We can now format its filesystem (example given with ext4):

$ mkfs.ext4 -L LUKS /dev/mapper/luks
# [output (partial)]
mke2fs 1.44.5 (15-Dec-2018)
Creating filesystem with 2617344 4k blocks and 655360 inodes

And mount it:

# Create the encrypted data mountpoint
mkdir -p /luks

# Mount the encrypted partition
mount /dev/mapper/luks /luks

# Show the partition capacity/usage
df -h /luks
# [output]
Filesystem        Size  Used Avail Use% Mounted on
/dev/mapper/luks  9.8G   37M  9.3G   1% /luks

Mark /dev/mapper/luks being the (encrypted) partition to use (not /dev/mapper/vg.flex-lv.luks).

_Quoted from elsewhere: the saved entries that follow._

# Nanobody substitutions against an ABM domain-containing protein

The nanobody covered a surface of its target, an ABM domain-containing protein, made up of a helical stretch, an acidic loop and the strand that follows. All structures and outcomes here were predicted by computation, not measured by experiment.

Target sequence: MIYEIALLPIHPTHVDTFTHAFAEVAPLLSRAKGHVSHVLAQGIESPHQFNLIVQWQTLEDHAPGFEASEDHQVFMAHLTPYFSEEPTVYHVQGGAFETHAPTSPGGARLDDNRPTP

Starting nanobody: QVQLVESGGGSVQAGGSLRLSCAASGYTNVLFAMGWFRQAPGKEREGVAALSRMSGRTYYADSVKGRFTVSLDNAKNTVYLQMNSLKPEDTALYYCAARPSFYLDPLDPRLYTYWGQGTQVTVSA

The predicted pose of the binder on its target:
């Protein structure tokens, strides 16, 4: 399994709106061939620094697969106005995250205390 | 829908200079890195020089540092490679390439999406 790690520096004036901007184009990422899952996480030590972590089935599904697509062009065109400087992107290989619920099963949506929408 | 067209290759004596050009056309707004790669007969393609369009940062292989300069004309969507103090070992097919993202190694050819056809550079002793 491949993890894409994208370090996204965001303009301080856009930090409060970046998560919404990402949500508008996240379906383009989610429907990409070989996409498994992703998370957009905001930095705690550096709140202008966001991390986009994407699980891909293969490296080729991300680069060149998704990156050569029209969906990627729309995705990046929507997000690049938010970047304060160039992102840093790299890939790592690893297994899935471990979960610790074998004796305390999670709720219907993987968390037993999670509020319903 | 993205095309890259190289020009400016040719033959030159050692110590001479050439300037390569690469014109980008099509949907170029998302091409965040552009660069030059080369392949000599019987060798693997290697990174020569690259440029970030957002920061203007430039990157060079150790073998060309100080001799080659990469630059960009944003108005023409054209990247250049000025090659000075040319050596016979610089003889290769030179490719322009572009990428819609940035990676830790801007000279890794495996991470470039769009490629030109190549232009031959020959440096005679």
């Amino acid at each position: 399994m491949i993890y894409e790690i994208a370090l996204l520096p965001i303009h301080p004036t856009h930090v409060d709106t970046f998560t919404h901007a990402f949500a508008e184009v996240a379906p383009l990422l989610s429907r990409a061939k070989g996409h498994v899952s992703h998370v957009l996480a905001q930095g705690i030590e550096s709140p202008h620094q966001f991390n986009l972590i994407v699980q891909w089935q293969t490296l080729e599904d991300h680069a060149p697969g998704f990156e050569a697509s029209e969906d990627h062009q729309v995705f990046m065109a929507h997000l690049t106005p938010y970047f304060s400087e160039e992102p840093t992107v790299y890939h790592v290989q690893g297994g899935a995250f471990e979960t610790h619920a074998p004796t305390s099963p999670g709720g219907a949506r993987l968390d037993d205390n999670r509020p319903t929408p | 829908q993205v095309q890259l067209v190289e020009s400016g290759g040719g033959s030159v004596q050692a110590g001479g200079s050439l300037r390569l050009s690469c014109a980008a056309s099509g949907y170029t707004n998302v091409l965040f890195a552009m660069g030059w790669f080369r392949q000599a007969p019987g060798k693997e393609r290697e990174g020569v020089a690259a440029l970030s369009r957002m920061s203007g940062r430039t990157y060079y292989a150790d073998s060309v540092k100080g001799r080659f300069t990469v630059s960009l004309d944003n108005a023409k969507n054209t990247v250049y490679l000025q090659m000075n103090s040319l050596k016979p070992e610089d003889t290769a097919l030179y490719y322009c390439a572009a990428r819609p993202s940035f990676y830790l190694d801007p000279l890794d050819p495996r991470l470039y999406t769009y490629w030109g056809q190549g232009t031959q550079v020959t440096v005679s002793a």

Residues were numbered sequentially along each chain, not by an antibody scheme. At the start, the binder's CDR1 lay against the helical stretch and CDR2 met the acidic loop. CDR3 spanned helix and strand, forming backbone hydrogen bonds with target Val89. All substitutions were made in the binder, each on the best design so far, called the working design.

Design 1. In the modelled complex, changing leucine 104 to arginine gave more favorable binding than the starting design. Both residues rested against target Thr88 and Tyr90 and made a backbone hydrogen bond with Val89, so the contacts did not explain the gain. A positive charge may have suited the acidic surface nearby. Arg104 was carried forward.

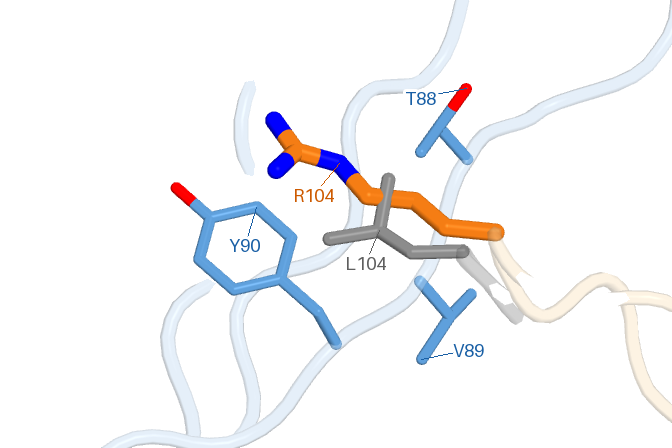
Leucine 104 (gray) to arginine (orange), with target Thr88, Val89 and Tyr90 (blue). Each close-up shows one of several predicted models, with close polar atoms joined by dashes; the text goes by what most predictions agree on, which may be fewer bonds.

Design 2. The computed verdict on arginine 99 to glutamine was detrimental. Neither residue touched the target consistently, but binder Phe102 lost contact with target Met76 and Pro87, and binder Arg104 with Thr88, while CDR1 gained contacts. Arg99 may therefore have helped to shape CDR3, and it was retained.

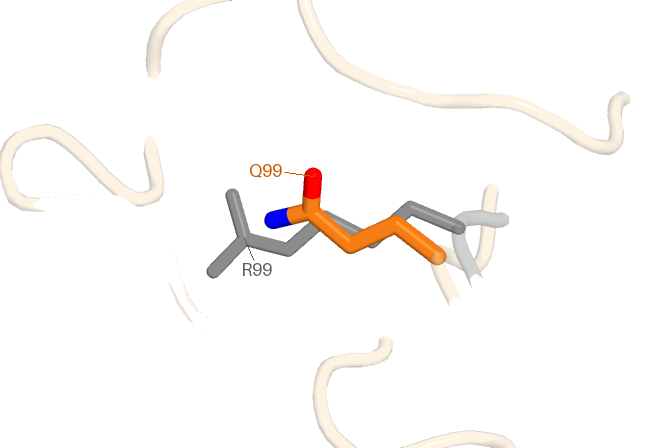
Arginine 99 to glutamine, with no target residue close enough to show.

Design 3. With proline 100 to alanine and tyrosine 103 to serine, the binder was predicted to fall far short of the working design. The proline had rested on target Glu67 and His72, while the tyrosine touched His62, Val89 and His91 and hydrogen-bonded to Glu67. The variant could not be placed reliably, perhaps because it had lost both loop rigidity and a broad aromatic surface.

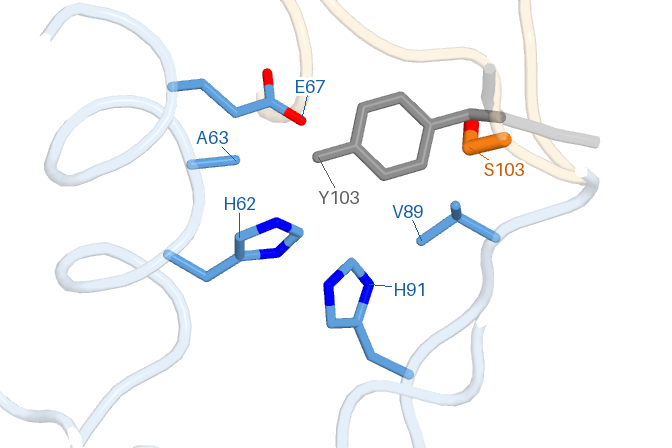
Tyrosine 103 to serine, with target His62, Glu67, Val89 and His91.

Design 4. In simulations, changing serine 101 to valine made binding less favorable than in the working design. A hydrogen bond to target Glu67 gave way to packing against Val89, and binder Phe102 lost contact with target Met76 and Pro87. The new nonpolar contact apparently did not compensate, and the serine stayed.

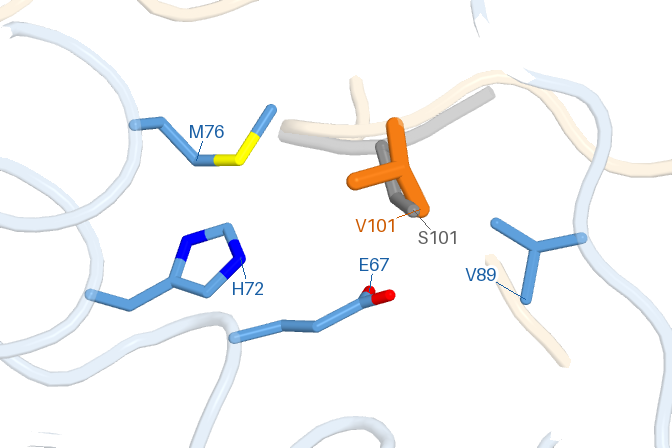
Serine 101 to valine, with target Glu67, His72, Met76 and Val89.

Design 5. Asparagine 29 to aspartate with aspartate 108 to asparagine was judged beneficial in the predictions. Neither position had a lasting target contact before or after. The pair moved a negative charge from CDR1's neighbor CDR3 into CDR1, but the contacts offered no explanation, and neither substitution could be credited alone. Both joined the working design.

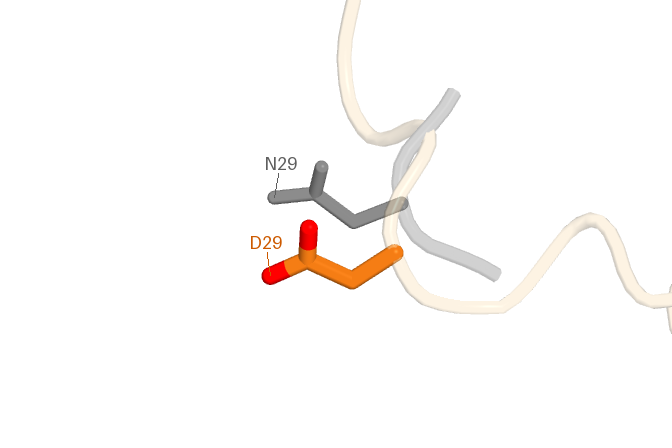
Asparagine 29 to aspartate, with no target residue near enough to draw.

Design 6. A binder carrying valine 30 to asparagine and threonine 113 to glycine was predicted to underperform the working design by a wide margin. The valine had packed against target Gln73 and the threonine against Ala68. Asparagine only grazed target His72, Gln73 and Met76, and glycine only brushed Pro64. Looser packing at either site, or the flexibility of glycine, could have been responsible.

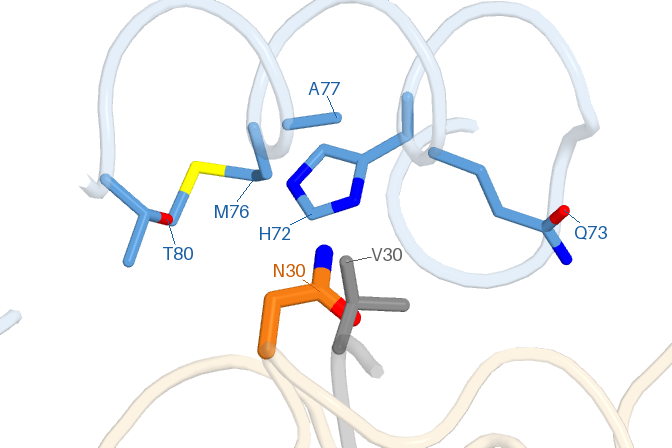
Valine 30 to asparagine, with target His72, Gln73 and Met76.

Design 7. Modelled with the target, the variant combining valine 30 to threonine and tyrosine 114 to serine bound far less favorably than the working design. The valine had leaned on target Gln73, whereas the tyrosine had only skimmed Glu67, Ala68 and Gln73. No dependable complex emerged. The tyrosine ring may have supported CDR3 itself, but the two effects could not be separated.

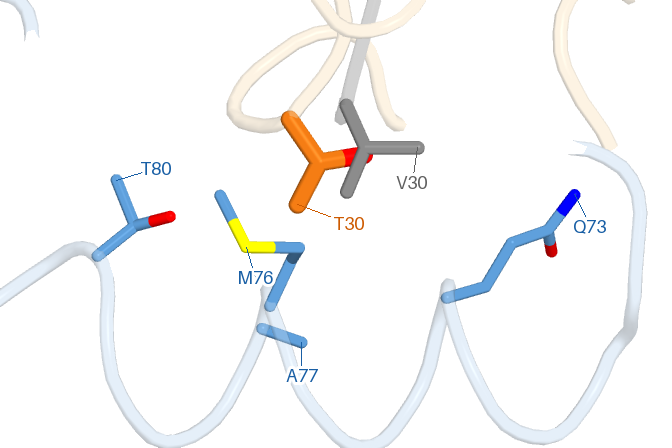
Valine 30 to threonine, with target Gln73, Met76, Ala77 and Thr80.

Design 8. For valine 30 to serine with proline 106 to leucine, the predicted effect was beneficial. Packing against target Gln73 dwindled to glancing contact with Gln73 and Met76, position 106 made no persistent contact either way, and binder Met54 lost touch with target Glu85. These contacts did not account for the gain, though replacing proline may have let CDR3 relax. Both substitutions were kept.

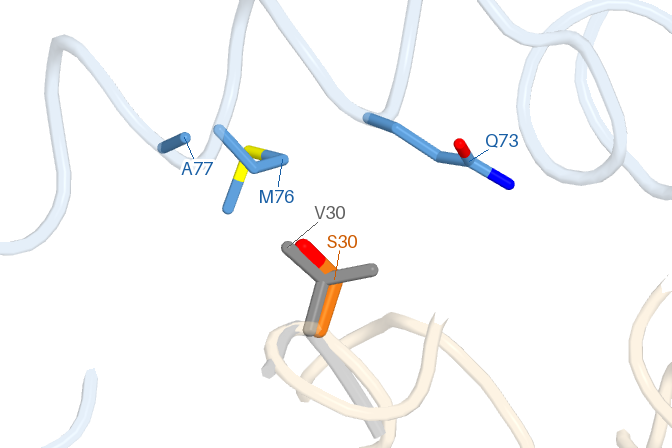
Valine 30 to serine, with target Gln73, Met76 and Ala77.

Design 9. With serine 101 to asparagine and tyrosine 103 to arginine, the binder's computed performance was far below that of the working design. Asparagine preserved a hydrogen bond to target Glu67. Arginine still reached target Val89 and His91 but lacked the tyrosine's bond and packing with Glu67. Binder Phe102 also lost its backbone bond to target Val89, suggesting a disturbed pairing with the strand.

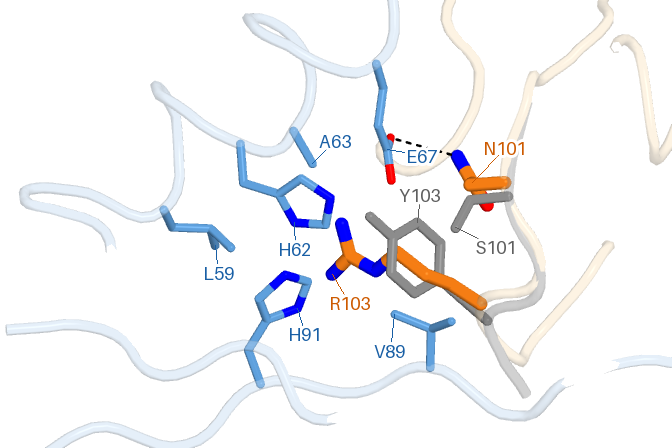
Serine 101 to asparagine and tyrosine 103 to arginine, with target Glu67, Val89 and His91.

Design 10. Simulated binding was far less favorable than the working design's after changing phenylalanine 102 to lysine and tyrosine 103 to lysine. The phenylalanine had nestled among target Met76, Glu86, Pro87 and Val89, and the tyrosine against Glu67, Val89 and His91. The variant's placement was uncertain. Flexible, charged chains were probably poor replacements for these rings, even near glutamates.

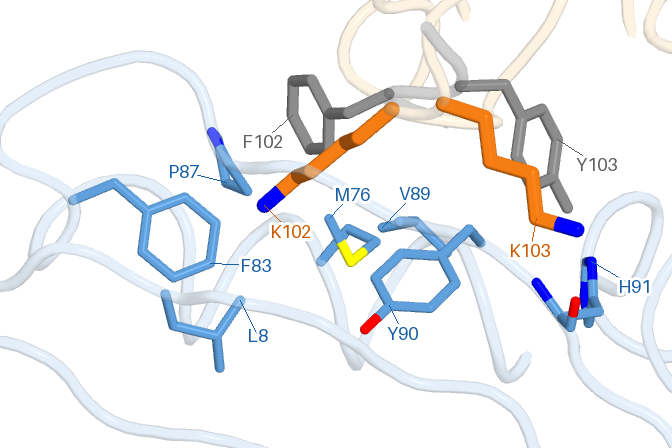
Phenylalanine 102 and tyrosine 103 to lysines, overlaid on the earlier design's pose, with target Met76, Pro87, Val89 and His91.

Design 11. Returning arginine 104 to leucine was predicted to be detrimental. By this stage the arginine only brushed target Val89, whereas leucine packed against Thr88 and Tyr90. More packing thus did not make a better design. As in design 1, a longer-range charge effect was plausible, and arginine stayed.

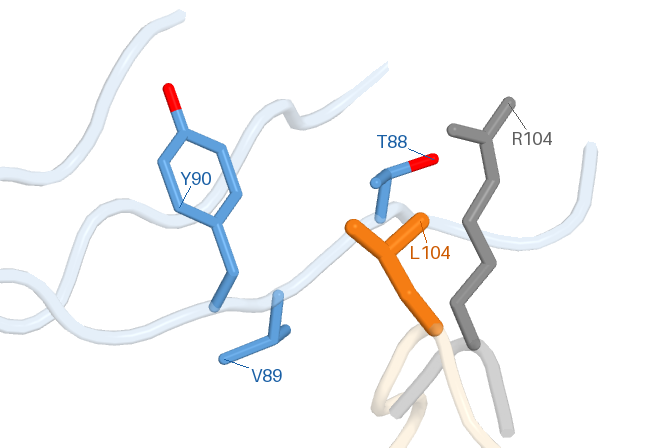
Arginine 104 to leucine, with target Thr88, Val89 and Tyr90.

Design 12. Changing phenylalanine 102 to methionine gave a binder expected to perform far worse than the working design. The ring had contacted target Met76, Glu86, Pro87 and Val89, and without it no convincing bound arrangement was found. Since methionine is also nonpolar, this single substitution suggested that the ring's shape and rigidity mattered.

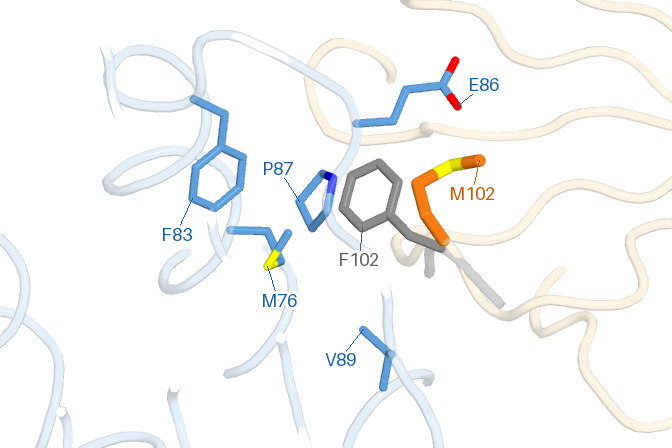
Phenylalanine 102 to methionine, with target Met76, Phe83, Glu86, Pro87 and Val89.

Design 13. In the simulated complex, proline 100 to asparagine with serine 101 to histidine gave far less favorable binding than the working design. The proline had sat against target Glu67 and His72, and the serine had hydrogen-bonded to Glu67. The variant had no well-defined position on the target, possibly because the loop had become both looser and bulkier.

Boot and shutdown automation

In order to automate the various steps to open, mount, unmount and close the LUKS partition, we will need a control script and systemd unit, which shall open and mount the LUKS partition on start, as well as unmount and close it on stop.

Ideally, we would also use the Vault Agent to automatically authenticate our compute instance using the Vault Exoscale Authentication Plugin and act as proxy for the required vault commands.

For the sake of simplicity, we’ll stick to “manually” authenticating with the Vault server, within the control script itself.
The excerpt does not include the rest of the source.